Sin embargo, no es la primera vez que provocan un
enfrentamiento tan grave. Esta historia de desencuentros entre España y
Cataluña no es ninguna novedad, pero, como dijo Marx, la historia cuando se repite se
convierte en una farsa. Una farsa que trágicamente está dividiendo a la
sociedad catalana en dos bandos excluyentes e intolerantes, en los que podrían desencadenarse odios y enfrentamientos
que, sin duda, perdurarán en el tiempo y afectarán negativamente a la
convivencia. Un precio demasiado alto para una ensoñación independentista.
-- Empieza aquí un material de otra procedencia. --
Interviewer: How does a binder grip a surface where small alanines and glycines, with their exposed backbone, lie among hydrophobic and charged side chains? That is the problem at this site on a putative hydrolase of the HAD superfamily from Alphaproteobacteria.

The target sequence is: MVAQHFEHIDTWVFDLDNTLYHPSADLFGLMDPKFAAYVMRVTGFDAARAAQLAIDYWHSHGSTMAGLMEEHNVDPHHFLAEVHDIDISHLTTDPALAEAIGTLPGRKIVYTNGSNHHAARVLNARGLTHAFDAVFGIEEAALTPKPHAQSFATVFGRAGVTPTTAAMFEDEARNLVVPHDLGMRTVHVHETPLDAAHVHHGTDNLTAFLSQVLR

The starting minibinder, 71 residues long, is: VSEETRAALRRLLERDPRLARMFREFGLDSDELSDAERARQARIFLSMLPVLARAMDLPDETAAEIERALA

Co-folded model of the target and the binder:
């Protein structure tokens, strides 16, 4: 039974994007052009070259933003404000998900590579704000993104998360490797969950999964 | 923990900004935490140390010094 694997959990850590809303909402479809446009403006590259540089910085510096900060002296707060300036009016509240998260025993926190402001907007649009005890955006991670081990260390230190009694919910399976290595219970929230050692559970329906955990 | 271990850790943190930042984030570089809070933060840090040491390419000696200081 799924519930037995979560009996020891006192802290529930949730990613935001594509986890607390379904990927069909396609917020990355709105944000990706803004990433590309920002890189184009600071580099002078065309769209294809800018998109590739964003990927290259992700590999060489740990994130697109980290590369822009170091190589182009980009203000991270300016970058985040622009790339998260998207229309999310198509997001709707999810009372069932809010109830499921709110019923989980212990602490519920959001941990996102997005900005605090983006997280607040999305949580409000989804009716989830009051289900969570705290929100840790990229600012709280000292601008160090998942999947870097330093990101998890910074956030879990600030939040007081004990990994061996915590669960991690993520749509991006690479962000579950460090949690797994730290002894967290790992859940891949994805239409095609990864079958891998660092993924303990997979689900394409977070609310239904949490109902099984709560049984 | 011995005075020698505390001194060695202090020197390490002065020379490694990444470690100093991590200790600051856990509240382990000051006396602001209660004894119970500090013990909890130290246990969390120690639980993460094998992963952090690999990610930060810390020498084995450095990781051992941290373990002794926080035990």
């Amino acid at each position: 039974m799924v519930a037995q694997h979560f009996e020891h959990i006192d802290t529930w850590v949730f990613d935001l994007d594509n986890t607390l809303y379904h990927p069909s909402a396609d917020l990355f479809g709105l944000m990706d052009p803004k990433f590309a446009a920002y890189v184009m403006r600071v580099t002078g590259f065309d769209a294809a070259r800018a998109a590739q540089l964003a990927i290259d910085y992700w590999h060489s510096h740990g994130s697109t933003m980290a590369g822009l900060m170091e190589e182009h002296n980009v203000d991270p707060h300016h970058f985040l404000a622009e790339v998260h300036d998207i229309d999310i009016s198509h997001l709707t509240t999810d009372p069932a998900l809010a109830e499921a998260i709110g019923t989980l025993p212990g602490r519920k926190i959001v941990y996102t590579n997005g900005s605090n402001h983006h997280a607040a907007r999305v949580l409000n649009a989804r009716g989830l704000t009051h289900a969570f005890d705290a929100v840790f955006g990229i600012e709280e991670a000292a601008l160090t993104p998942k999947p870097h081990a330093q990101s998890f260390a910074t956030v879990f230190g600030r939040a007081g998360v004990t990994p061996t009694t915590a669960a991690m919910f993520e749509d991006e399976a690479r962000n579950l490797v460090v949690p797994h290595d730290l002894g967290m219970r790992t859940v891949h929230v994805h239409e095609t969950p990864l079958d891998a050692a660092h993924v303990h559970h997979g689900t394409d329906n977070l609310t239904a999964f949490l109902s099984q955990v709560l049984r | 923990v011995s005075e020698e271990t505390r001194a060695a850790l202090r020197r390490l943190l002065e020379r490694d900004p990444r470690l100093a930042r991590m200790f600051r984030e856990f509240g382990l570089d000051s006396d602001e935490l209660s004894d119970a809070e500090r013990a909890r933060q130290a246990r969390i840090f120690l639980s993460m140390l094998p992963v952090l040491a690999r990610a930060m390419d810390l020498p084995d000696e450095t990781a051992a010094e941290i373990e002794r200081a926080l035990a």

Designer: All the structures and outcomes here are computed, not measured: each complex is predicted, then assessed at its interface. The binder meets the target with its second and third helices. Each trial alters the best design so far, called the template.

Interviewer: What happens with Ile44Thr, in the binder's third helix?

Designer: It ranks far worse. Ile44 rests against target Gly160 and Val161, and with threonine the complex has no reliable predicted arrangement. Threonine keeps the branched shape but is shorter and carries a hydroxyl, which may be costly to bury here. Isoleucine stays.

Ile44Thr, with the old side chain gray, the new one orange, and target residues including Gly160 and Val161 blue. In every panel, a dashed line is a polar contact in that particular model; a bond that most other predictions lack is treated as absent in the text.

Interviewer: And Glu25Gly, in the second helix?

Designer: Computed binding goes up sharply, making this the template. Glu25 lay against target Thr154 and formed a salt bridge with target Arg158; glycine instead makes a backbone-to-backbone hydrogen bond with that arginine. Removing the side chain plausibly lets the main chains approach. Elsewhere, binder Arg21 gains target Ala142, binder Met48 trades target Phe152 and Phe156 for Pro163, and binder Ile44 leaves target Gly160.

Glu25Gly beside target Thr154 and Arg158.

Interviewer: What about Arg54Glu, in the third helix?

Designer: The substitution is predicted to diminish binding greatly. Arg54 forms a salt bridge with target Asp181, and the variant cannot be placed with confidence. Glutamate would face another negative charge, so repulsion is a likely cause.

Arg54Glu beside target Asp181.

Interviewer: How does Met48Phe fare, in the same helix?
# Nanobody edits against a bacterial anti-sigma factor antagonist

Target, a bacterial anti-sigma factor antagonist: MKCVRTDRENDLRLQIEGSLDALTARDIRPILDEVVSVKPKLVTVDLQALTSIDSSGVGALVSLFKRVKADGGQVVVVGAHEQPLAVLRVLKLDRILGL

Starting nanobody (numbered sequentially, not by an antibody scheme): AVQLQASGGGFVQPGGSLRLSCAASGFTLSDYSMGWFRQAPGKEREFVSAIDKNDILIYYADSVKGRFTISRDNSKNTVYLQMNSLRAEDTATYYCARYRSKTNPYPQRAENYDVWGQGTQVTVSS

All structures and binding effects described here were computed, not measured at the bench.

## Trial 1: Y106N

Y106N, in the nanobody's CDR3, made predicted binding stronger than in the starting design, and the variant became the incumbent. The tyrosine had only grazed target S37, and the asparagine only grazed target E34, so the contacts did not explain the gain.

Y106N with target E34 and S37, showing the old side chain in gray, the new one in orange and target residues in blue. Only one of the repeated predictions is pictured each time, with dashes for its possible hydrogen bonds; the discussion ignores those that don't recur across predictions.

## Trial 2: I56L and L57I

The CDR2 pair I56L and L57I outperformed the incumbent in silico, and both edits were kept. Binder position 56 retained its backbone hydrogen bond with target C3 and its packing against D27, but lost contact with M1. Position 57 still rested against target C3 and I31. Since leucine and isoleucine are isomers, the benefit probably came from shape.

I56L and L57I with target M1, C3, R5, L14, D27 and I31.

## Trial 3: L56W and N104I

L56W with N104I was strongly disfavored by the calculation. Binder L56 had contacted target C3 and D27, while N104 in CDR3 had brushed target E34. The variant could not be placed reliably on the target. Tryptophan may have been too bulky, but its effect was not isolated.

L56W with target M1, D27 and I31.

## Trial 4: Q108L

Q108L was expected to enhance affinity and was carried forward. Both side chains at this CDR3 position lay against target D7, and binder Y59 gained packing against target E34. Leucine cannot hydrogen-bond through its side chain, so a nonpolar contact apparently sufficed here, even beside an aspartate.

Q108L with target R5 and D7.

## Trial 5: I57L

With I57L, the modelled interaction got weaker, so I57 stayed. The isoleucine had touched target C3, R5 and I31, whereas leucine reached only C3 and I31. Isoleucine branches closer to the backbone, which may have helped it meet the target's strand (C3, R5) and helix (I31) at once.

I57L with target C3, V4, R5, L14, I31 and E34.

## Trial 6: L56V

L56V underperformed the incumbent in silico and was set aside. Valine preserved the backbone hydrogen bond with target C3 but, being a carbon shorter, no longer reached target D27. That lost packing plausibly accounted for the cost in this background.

El caso es que esta situación ya la había advertido hace
tiempo Manuel Azaña, el último presidente de la
II República española, al principio
defensor de los deseos catalanes por su autogobierno, pero profundamente
defraudado después por las deslealtades de éstos tras conseguir el Estatuto de
Nuria. Como si fuera testigo de lo que hoy sucede, Azaña no dudó en acusar a la Generalitat de irredenta
por actuar “en franca rebelión e insubordinación, y si no ha tomado las armas
para hacer la guerra al Estado, será o porque no las tiene o por falta de
decisión, o por ambas cosas, pero no por falta de ganas”. Son palabras pronunciadas en 1934 que parecen
describir la realidad actual.
Por aquel entonces, tras proclamarse la
II República española (1931-1939), el
Gobierno provisional republicano negocia con los catalanes el Estatuto de
Nuria, el primero que dota de autonomía a Cataluña y le reconoce gobierno y
parlamento propios. Pero, como pretende hacer Puigdemont en la actualidad, el entonces
presidente de la
Generalitat , Lluis Companys, aprovechando la inestabilidad
política en España por la revolución de Asturias y la declaración del estado de
guerra por parte del presidente de la República , proclama en octubre de 1934 el Estado
Catalán de la
República Federal Española. Azaña, que, como decimos, fue uno
de los impulsores del Estatuto catalán, no puede evitar expresar su disgusto
ante la deslealtad del gobierno catalán: “Por lo visto es más fácil hacer un
Estatuto que arrancar el recelo, la desconfianza y el sentimiento deprimente de
un pueblo incomprendido”.
De aquel Estatuto hasta el actual ya sabemos lo que pasó: sufrió
los avatares de la República ,
al ser suspendido por el gobierno de Lerroux-Gil Robles y vuelto a poner en
vigencia por el del Frente Popular. La dictadura de Franco lo derogó finalmente
y la restauración de la democracia, al resolver el problema territorial
mediante el Estado de las Autonomías, posibilitó la elaboración de uno nuevo,
el actual Estatuto, que, otra vez, es orillado por los que desean la
independencia, contraviniendo las leyes y sin más argumentos que un inexistente
“derecho a decidir” que los independentistas no reconocen a cuantos hasta la
fecha han “decidido” en las urnas el estatus
quo actual.
Seguimos, pues, comportándonos, en este y en tantos otros
problemas, como Manuel Azaña retrataba con su perspicaz elocuencia: “Al español
le gusta tener libertad de decir y pensar lo que se le antoja, pero tolera difícilmente
que otro español goce de la misma libertad, y piense y diga lo contrario de lo
que él opinaba”.
Frente al egoísmo que orienta la mayoría de las
reclamaciones territoriales, antes y ahora, en nuestro país, advertía el político republicano: “Todos los intereses
nacionales son solidarios y, donde uno quiebra, todos los demás se precipitan
en pos de su ruina”. Y ello es así porque “todos los españoles tenemos el mismo
destino, un destino común, en la próspera y en la adversa fortuna, cualesquiera
que sean la profesión religiosa, el credo político, el trabajo y el acento…” Exhortaciones que, como sabemos, cayeron en saco roto, pero que hoy seguimos ignorando.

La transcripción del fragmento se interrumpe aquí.